“My children, my children”: Gaza family killed minutes before ceasefire | Israeli-Palestinian conflict News


Khan Younis, Gaza Strip, Palestine – The ceasefire in Gaza was scheduled to begin at 8:30 a.m. (0630 GMT). The al-Qidra family endured 15 months of Israeli attacks. They had been displaced several times and were living in a tent. Their relatives were among the more than 46,900 Palestinians killed by Israel.

But the Al-Qidras had survived. And they wanted to go home.

Ahmed al-Qidra took his seven children on a donkey cart and headed east to Khan Younis. It was finally possible to travel safely – the bombing should have stopped.

But the family did not know that the ceasefire between Israel and Hamas had been delayed. Little did they know that, even during these few extra hours, Israeli planes were still flying overhead over Gaza, ready to drop their bombs.

The explosion was loud. Hanan, Ahmed’s wife, heard it. She had been staying with a relative in the center of the city, organizing their affairs, planning to join her husband and children a few hours later.

“The explosion seemed to hit my heart,” Hanan said. She knew instinctively that something had happened to her children, to whom she had just said goodbye.

“My children, my children!” she shouted.

The cart had been hit. Hanan’s eldest son, Adly, 16, was dead. Just like his youngest Sama, six years old, the baby of the family.

Yasmin, 12, said a 4×4 was in front of the cart carrying people celebrating the ceasefire. Maybe that’s why the missile hit.

“I saw Sama and Adly lying on the ground, and my father bleeding and unconscious on the cart,” Yasmin said. She got her eight-year-old sister Aseel out before a second missile hit where they were. Eleven-year-old Mohammed also survived.

But Ahmed, Hanan’s partner, was pronounced dead at the hospital.

The vehicle in front of the Al-Qidras donkey cart may have been targeted by the Israeli airstrike (Abdelhakim Abu Riash/Tel Aviv Tribune)

“My children were my world”

Sitting on the edge of her injured daughter Iman’s hospital bed at Nasser Hospital in Khan Younis, Hanan was still in shock.

“Where was the ceasefire? she asked. In their excitement at finally being able to return to what was left of their home, the family failed to notice that Israeli Prime Minister Benjamin Netanyahu had said that the Palestinian group Hamas had not released the names of the three Israeli captives. who would be released on Sunday as part of the operation. ceasefire agreement.

They had not seen Hamas explain that there were technical reasons for the delay and that the names would be provided, as they ultimately were.

Little did they know that in the three hours before the ceasefire began, three members of their family would be killed. They were among 19 Palestinians killed by Israel in recent hours, according to Gaza Civil Defense.

Hanan al-Qidra sits with one daughter, her other daughter lies on a hospital bed
Hanan al-Qidra is left to care for her remaining children alone after her husband Ahmed was killed in the Israeli attack in Khan Younis on January 19 (Abdelhakim Abu Riash/Tel Aviv Tribune)
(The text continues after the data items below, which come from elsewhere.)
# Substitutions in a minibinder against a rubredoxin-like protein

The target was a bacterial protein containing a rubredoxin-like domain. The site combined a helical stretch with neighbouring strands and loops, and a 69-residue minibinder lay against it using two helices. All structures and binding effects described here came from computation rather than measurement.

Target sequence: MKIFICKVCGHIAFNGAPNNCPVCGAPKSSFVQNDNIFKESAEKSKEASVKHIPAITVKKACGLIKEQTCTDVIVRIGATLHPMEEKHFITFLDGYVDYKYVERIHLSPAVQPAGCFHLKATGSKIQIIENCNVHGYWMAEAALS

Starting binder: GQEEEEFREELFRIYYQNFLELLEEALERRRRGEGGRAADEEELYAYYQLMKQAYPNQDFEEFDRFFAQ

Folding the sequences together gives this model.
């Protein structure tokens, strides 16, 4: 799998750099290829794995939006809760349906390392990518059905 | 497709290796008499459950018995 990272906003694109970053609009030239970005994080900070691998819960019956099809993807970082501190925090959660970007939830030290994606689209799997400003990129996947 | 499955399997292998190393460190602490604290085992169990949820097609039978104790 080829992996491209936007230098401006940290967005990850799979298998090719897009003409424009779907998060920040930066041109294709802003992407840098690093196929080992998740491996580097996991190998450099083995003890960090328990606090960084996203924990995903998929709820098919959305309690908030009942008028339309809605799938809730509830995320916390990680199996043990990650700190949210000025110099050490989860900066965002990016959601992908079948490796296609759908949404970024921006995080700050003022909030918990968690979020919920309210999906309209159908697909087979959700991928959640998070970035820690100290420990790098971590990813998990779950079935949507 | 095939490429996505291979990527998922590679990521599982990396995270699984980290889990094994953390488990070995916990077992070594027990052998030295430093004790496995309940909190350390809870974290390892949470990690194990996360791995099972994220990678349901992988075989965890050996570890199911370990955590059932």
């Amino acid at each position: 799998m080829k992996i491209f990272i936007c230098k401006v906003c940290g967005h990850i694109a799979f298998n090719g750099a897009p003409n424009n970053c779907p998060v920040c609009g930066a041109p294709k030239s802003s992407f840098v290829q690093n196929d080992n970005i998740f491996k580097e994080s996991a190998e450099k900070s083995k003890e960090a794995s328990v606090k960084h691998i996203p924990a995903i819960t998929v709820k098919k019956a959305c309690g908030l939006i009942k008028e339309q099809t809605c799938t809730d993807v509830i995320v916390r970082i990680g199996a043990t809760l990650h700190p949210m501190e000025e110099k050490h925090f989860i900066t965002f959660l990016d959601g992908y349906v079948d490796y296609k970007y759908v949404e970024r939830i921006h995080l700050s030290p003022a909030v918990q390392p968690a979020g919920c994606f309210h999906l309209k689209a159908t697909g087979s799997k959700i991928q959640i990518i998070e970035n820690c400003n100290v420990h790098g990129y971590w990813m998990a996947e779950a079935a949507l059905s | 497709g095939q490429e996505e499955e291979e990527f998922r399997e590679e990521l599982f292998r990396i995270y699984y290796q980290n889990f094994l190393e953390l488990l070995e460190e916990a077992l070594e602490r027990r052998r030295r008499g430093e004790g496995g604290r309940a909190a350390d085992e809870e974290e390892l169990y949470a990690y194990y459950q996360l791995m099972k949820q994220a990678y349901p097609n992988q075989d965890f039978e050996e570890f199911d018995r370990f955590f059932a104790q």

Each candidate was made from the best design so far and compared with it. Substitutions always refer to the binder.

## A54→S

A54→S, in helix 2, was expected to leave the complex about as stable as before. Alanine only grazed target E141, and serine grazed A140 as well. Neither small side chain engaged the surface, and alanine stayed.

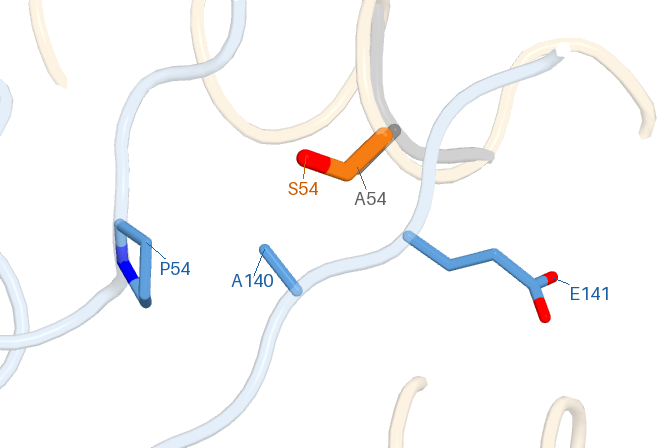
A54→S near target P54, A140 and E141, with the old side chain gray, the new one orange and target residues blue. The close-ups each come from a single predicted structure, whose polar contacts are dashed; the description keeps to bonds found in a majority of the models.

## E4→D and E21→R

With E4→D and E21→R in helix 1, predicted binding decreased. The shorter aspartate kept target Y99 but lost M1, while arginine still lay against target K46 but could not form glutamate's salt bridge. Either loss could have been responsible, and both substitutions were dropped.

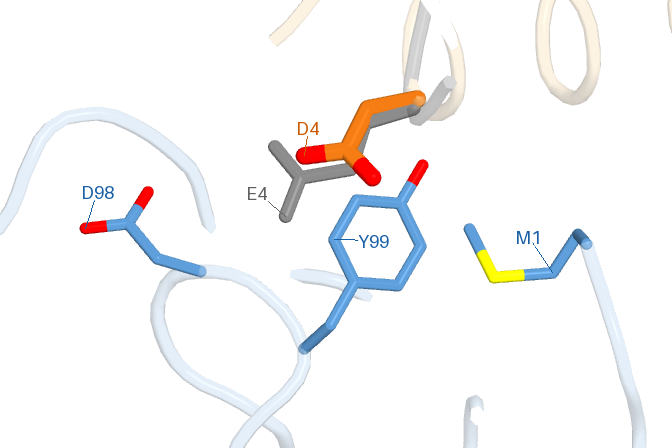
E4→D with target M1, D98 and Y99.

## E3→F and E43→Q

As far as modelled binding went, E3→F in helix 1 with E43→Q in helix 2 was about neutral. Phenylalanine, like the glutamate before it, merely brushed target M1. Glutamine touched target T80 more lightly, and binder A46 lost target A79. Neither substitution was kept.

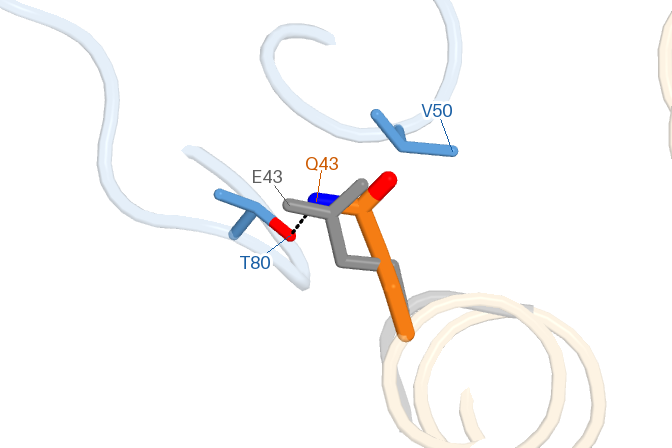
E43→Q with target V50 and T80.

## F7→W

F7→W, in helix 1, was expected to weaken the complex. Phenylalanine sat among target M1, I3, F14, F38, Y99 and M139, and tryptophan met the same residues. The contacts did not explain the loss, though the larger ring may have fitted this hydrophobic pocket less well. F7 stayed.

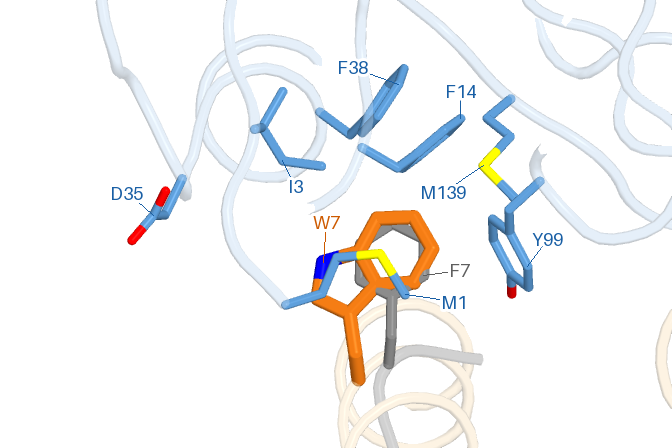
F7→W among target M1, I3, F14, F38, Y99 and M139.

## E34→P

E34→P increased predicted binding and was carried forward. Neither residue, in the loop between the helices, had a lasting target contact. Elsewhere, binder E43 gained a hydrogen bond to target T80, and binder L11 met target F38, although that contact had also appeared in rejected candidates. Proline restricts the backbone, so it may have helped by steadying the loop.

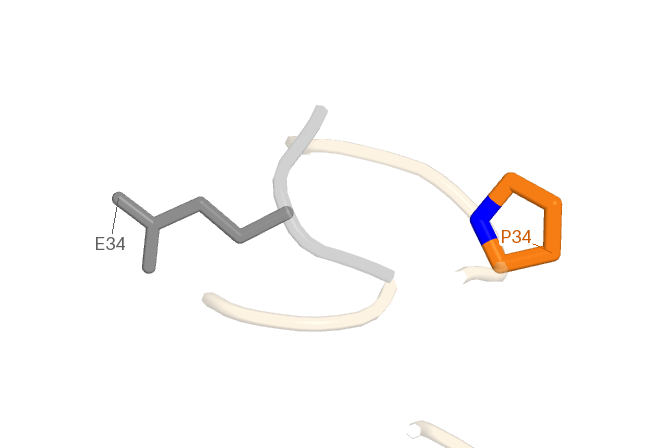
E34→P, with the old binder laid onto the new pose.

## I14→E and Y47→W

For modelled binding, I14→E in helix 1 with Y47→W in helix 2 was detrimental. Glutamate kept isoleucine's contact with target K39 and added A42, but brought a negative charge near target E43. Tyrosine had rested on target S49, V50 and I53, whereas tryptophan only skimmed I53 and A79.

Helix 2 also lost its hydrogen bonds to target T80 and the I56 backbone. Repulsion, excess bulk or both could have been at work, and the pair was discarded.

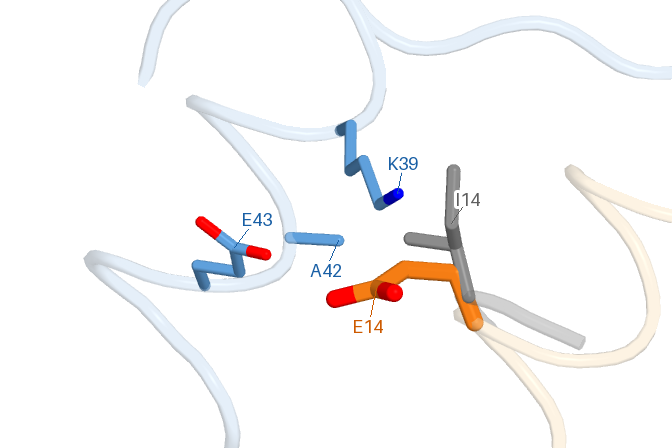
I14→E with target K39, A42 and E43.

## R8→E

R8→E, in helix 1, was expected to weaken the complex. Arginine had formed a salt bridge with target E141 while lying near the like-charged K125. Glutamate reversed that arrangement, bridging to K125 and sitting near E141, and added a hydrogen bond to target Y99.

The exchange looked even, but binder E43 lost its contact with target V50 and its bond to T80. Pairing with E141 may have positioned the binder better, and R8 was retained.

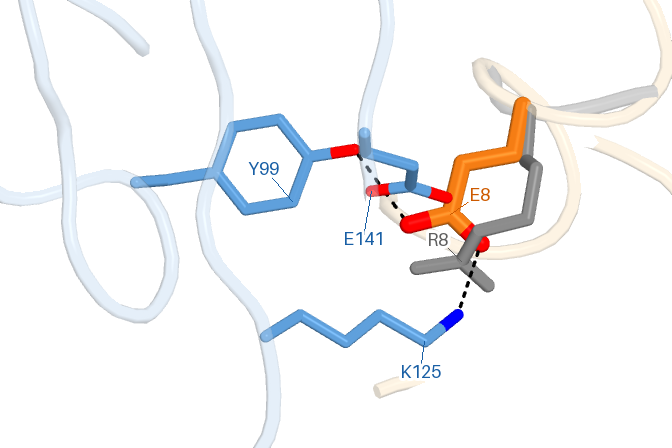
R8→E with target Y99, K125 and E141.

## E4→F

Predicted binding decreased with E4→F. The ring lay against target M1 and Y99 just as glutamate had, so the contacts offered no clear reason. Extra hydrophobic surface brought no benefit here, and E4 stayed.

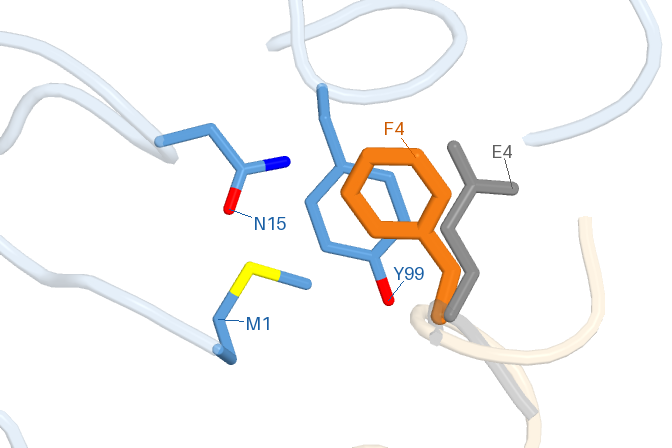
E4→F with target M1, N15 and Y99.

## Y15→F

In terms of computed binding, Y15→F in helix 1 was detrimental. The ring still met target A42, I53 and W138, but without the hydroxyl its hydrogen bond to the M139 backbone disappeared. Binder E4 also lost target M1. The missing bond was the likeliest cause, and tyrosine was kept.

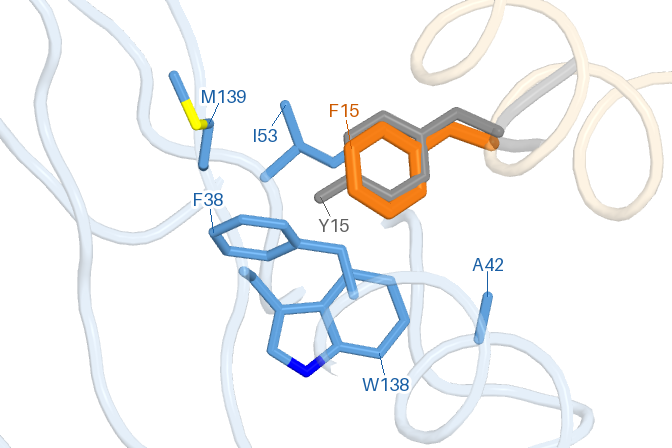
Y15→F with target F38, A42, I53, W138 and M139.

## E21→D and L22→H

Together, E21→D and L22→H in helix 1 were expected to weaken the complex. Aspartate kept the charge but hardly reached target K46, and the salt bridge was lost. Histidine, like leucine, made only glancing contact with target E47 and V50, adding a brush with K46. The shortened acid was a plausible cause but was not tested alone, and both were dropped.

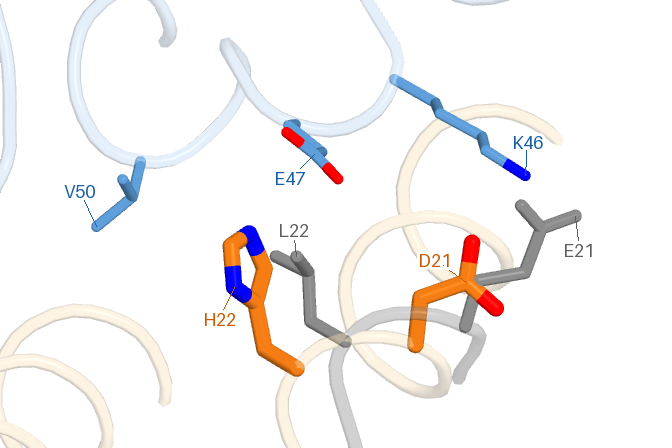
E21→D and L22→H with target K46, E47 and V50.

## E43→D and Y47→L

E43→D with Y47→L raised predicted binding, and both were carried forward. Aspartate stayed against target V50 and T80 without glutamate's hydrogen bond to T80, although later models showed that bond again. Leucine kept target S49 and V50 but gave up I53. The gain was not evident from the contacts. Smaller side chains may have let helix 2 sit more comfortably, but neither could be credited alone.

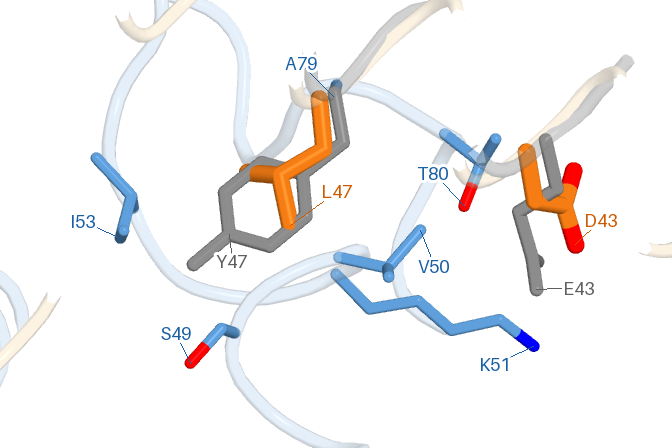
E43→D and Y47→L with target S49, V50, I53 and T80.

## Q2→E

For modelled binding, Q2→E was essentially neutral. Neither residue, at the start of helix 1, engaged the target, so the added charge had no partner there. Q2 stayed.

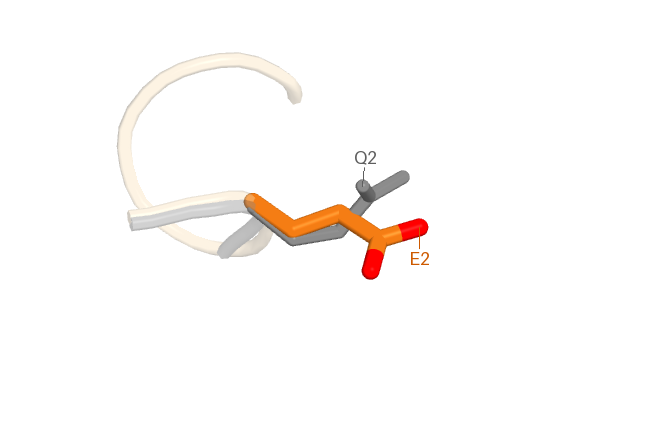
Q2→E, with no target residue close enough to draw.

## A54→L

Hanan burst into tears. She would now have to face life without her husband and without two of her children. The loss of Sama, “the last of the group”, as she describes it with the Arabic saying, was particularly hard.

“Sama was my youngest and most spoiled. She got angry every time I talked about having another child.

Adly had been his “pillar of support”. His children were his world.

“We endured this entire war, facing the harshest conditions of displacement and bombardment,” Hanan said. “My children suffered from hunger, lack of food and basic necessities. »

“We survived this war for more than a year, but they were killed in the last minutes. How can this happen?

A day of joy had turned into a nightmare. The family had celebrated the end of the war the day before.

“Has the Israeli army not had enough of our blood and the atrocities it has committed for 15 months? » asked Hanan.

Then she thought about her future. As her husband and two of her children were taken from her, and with tears streaming down her face, she asked, “What is left?”